• _Task instructions_: Quote the records that follow in full, leaving the pictures out.

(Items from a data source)
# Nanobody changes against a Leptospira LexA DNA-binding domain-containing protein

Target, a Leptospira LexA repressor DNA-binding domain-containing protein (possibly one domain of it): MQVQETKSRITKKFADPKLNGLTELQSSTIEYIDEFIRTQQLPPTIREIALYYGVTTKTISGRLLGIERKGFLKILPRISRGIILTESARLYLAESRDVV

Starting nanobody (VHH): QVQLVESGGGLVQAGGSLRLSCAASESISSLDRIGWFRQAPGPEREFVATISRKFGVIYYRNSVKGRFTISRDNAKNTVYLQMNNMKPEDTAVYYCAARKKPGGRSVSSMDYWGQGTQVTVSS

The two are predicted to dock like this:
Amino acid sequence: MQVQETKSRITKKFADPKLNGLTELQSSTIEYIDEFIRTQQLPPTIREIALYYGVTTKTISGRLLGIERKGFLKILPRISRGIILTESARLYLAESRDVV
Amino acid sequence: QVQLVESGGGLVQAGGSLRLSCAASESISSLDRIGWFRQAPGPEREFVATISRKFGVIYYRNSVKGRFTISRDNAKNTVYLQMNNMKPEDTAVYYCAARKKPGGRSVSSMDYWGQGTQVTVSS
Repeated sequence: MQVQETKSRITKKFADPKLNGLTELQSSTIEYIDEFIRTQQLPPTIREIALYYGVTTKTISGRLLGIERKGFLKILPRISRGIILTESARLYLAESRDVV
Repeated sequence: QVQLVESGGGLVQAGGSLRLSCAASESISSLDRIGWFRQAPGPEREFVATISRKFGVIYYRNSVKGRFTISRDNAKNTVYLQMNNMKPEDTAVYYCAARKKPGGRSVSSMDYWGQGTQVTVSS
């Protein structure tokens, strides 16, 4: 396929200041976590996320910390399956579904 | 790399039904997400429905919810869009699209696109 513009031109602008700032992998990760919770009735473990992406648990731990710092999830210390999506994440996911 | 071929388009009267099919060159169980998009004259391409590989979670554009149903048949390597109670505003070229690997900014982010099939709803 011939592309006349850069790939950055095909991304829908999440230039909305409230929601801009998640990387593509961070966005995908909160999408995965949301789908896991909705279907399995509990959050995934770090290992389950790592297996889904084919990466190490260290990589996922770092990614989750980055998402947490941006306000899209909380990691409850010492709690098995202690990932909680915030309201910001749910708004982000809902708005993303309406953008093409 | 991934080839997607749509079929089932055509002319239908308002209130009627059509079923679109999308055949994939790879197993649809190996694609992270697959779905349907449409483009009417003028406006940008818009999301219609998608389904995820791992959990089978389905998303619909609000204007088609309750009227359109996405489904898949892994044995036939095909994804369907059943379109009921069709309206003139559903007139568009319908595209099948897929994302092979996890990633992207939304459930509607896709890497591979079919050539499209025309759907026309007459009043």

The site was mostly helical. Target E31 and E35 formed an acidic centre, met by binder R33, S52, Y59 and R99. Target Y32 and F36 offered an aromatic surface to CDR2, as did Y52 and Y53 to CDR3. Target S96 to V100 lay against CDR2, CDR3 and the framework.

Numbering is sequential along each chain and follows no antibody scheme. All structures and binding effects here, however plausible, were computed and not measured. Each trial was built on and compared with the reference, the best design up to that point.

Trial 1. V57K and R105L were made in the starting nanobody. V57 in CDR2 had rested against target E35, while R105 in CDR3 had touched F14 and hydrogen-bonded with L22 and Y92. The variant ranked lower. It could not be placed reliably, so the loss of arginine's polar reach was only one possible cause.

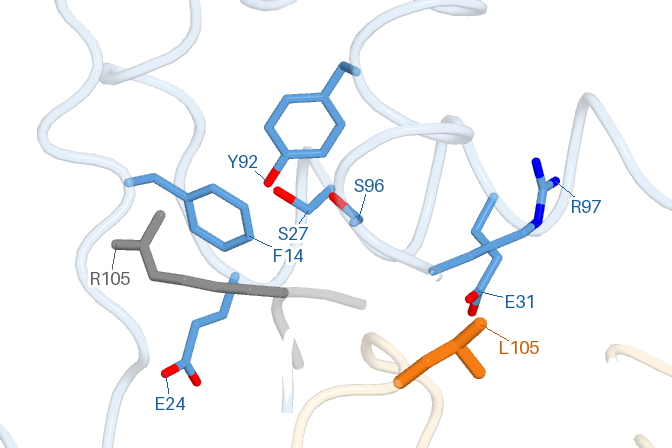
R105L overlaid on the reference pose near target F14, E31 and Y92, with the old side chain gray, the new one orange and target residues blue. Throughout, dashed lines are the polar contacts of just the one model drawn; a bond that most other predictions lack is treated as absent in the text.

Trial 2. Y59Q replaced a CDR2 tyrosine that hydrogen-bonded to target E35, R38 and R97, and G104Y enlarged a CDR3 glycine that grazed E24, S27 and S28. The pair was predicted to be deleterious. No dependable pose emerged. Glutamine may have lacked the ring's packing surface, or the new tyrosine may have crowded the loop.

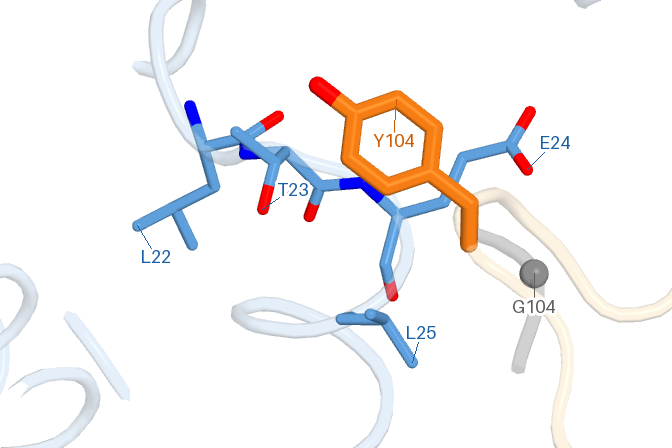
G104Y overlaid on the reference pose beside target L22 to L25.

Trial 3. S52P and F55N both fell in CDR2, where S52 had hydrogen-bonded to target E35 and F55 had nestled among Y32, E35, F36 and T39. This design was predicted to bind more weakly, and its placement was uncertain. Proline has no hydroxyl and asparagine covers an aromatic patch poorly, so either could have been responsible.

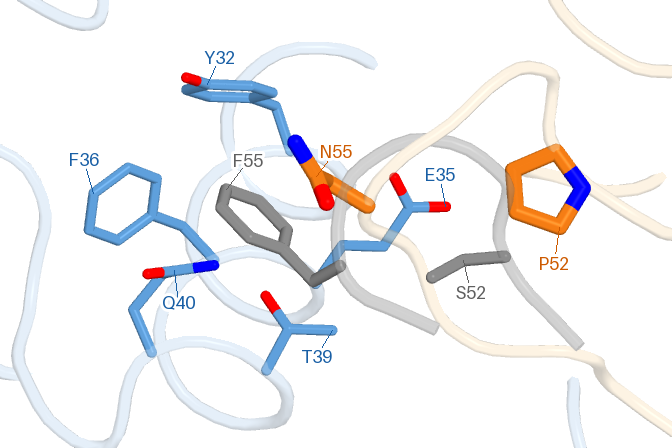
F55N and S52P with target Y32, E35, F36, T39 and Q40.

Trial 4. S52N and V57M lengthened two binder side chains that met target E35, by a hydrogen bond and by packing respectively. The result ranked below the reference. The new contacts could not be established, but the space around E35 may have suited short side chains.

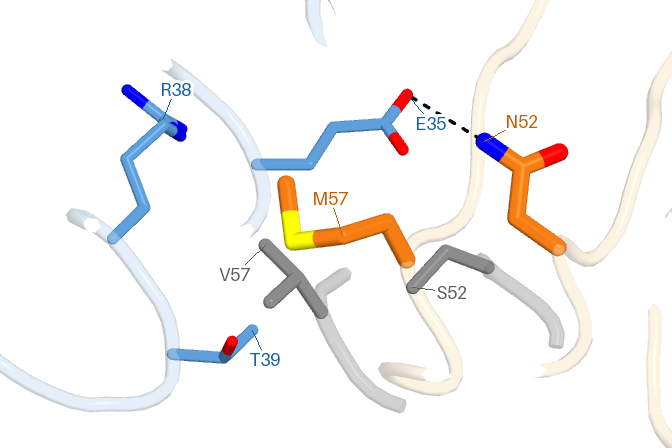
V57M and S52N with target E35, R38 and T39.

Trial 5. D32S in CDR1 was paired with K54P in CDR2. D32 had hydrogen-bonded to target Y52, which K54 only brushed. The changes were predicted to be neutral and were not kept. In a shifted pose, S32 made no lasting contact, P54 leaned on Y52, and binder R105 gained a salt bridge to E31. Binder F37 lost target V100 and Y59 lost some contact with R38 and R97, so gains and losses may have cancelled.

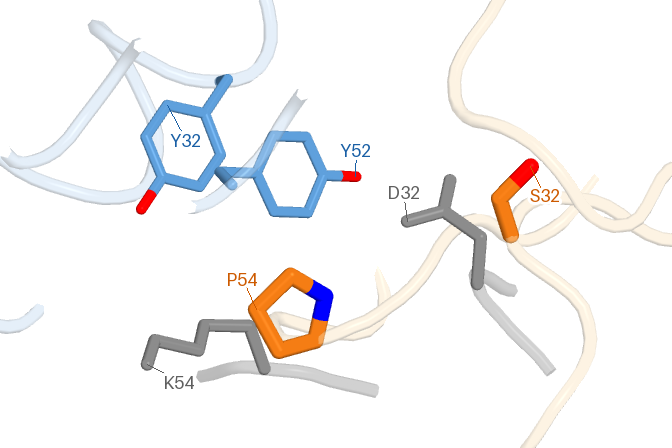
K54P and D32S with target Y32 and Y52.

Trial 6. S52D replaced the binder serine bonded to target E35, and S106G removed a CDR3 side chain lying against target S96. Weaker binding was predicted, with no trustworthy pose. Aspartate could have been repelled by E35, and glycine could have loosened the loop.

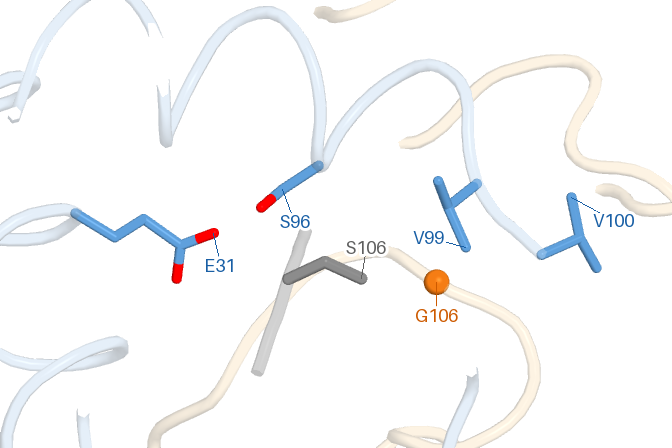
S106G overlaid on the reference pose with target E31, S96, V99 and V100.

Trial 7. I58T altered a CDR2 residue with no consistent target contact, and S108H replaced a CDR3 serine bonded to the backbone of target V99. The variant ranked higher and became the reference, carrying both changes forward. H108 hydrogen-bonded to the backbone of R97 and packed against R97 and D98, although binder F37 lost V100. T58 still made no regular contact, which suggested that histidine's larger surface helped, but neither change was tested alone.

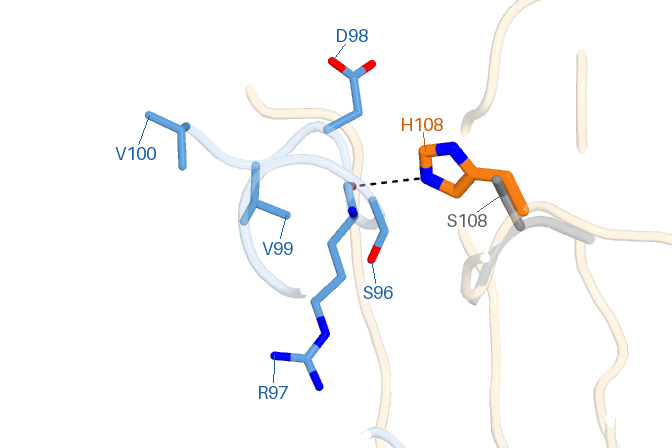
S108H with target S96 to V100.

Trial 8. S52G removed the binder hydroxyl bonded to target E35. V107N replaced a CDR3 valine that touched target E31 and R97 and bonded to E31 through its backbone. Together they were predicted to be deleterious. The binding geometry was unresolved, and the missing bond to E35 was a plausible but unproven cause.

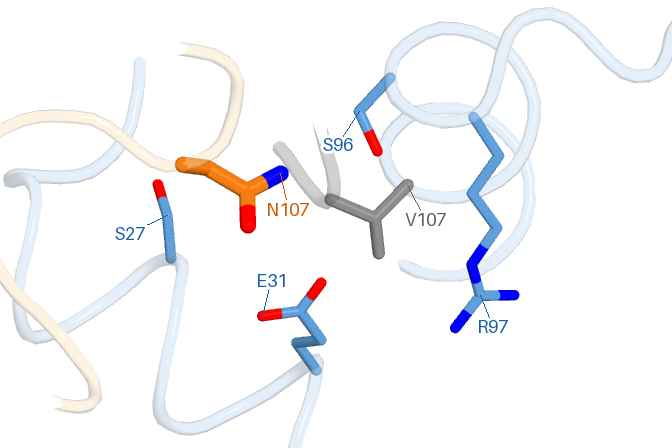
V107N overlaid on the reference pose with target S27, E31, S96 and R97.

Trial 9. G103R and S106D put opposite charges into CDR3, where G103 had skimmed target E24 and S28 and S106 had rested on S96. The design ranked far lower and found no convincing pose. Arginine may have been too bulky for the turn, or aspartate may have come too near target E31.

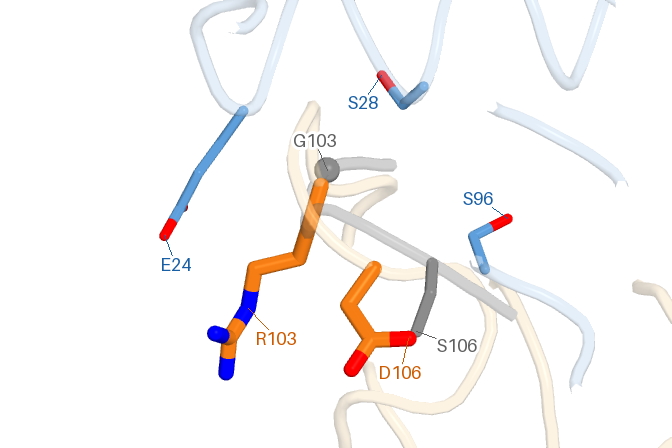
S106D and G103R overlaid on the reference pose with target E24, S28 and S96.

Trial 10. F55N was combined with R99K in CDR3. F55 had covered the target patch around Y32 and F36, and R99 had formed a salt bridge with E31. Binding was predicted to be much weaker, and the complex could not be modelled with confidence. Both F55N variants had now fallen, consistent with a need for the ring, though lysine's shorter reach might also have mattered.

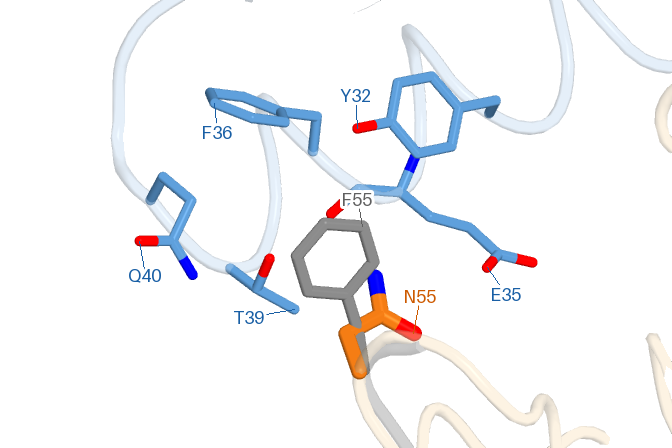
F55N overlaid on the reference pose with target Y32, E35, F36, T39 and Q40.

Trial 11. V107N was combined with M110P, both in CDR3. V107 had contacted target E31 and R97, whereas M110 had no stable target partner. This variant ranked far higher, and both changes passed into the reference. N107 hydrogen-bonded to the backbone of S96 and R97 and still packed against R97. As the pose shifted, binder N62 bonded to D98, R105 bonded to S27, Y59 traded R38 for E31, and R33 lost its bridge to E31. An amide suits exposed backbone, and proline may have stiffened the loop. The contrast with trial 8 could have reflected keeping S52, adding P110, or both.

• _Answer area_:
# Nanobody changes against a Leptospira LexA DNA-binding domain-containing protein

Target, a Leptospira LexA repressor DNA-binding domain-containing protein (possibly one domain of it): MQVQETKSRITKKFADPKLNGLTELQSSTIEYIDEFIRTQQLPPTIREIALYYGVTTKTISGRLLGIERKGFLKILPRISRGIILTESARLYLAESRDVV

Starting nanobody (VHH): QVQLVESGGGLVQAGGSLRLSCAASESISSLDRIGWFRQAPGPEREFVATISRKFGVIYYRNSVKGRFTISRDNAKNTVYLQMNNMKPEDTAVYYCAARKKPGGRSVSSMDYWGQGTQVTVSS

The two are predicted to dock like this:
Amino acid sequence: MQVQETKSRITKKFADPKLNGLTELQSSTIEYIDEFIRTQQLPPTIREIALYYGVTTKTISGRLLGIERKGFLKILPRISRGIILTESARLYLAESRDVV
Amino acid sequence: QVQLVESGGGLVQAGGSLRLSCAASESISSLDRIGWFRQAPGPEREFVATISRKFGVIYYRNSVKGRFTISRDNAKNTVYLQMNNMKPEDTAVYYCAARKKPGGRSVSSMDYWGQGTQVTVSS
Repeated sequence: MQVQETKSRITKKFADPKLNGLTELQSSTIEYIDEFIRTQQLPPTIREIALYYGVTTKTISGRLLGIERKGFLKILPRISRGIILTESARLYLAESRDVV
Repeated sequence: QVQLVESGGGLVQAGGSLRLSCAASESISSLDRIGWFRQAPGPEREFVATISRKFGVIYYRNSVKGRFTISRDNAKNTVYLQMNNMKPEDTAVYYCAARKKPGGRSVSSMDYWGQGTQVTVSS
């Protein structure tokens, strides 16, 4: 396929200041976590996320910390399956579904 | 790399039904997400429905919810869009699209696109 513009031109602008700032992998990760919770009735473990992406648990731990710092999830210390999506994440996911 | 071929388009009267099919060159169980998009004259391409590989979670554009149903048949390597109670505003070229690997900014982010099939709803 011939592309006349850069790939950055095909991304829908999440230039909305409230929601801009998640990387593509961070966005995908909160999408995965949301789908896991909705279907399995509990959050995934770090290992389950790592297996889904084919990466190490260290990589996922770092990614989750980055998402947490941006306000899209909380990691409850010492709690098995202690990932909680915030309201910001749910708004982000809902708005993303309406953008093409 | 991934080839997607749509079929089932055509002319239908308002209130009627059509079923679109999308055949994939790879197993649809190996694609992270697959779905349907449409483009009417003028406006940008818009999301219609998608389904995820791992959990089978389905998303619909609000204007088609309750009227359109996405489904898949892994044995036939095909994804369907059943379109009921069709309206003139559903007139568009319908595209099948897929994302092979996890990633992207939304459930509607896709890497591979079919050539499209025309759907026309007459009043």

The site was mostly helical. Target E31 and E35 formed an acidic centre, met by binder R33, S52, Y59 and R99. Target Y32 and F36 offered an aromatic surface to CDR2, as did Y52 and Y53 to CDR3. Target S96 to V100 lay against CDR2, CDR3 and the framework.

Numbering is sequential along each chain and follows no antibody scheme. All structures and binding effects here, however plausible, were computed and not measured. Each trial was built on and compared with the reference, the best design up to that point.

Trial 1. V57K and R105L were made in the starting nanobody. V57 in CDR2 had rested against target E35, while R105 in CDR3 had touched F14 and hydrogen-bonded with L22 and Y92. The variant ranked lower. It could not be placed reliably, so the loss of arginine's polar reach was only one possible cause.

R105L overlaid on the reference pose near target F14, E31 and Y92, with the old side chain gray, the new one orange and target residues blue. Throughout, dashed lines are the polar contacts of just the one model drawn; a bond that most other predictions lack is treated as absent in the text.

Trial 2. Y59Q replaced a CDR2 tyrosine that hydrogen-bonded to target E35, R38 and R97, and G104Y enlarged a CDR3 glycine that grazed E24, S27 and S28. The pair was predicted to be deleterious. No dependable pose emerged. Glutamine may have lacked the ring's packing surface, or the new tyrosine may have crowded the loop.

G104Y overlaid on the reference pose beside target L22 to L25.

Trial 3. S52P and F55N both fell in CDR2, where S52 had hydrogen-bonded to target E35 and F55 had nestled among Y32, E35, F36 and T39. This design was predicted to bind more weakly, and its placement was uncertain. Proline has no hydroxyl and asparagine covers an aromatic patch poorly, so either could have been responsible.

F55N and S52P with target Y32, E35, F36, T39 and Q40.

Trial 4. S52N and V57M lengthened two binder side chains that met target E35, by a hydrogen bond and by packing respectively. The result ranked below the reference. The new contacts could not be established, but the space around E35 may have suited short side chains.

V57M and S52N with target E35, R38 and T39.

Trial 5. D32S in CDR1 was paired with K54P in CDR2. D32 had hydrogen-bonded to target Y52, which K54 only brushed. The changes were predicted to be neutral and were not kept. In a shifted pose, S32 made no lasting contact, P54 leaned on Y52, and binder R105 gained a salt bridge to E31. Binder F37 lost target V100 and Y59 lost some contact with R38 and R97, so gains and losses may have cancelled.

K54P and D32S with target Y32 and Y52.

Trial 6. S52D replaced the binder serine bonded to target E35, and S106G removed a CDR3 side chain lying against target S96. Weaker binding was predicted, with no trustworthy pose. Aspartate could have been repelled by E35, and glycine could have loosened the loop.

S106G overlaid on the reference pose with target E31, S96, V99 and V100.

Trial 7. I58T altered a CDR2 residue with no consistent target contact, and S108H replaced a CDR3 serine bonded to the backbone of target V99. The variant ranked higher and became the reference, carrying both changes forward. H108 hydrogen-bonded to the backbone of R97 and packed against R97 and D98, although binder F37 lost V100. T58 still made no regular contact, which suggested that histidine's larger surface helped, but neither change was tested alone.

S108H with target S96 to V100.

Trial 8. S52G removed the binder hydroxyl bonded to target E35. V107N replaced a CDR3 valine that touched target E31 and R97 and bonded to E31 through its backbone. Together they were predicted to be deleterious. The binding geometry was unresolved, and the missing bond to E35 was a plausible but unproven cause.

V107N overlaid on the reference pose with target S27, E31, S96 and R97.

Trial 9. G103R and S106D put opposite charges into CDR3, where G103 had skimmed target E24 and S28 and S106 had rested on S96. The design ranked far lower and found no convincing pose. Arginine may have been too bulky for the turn, or aspartate may have come too near target E31.

S106D and G103R overlaid on the reference pose with target E24, S28 and S96.

Trial 10. F55N was combined with R99K in CDR3. F55 had covered the target patch around Y32 and F36, and R99 had formed a salt bridge with E31. Binding was predicted to be much weaker, and the complex could not be modelled with confidence. Both F55N variants had now fallen, consistent with a need for the ring, though lysine's shorter reach might also have mattered.

F55N overlaid on the reference pose with target Y32, E35, F36, T39 and Q40.

Trial 11. V107N was combined with M110P, both in CDR3. V107 had contacted target E31 and R97, whereas M110 had no stable target partner. This variant ranked far higher, and both changes passed into the reference. N107 hydrogen-bonded to the backbone of S96 and R97 and still packed against R97. As the pose shifted, binder N62 bonded to D98, R105 bonded to S27, Y59 traded R38 for E31, and R33 lost its bridge to E31. An amide suits exposed backbone, and proline may have stiffened the loop. The contrast with trial 8 could have reflected keeping S52, adding P110, or both.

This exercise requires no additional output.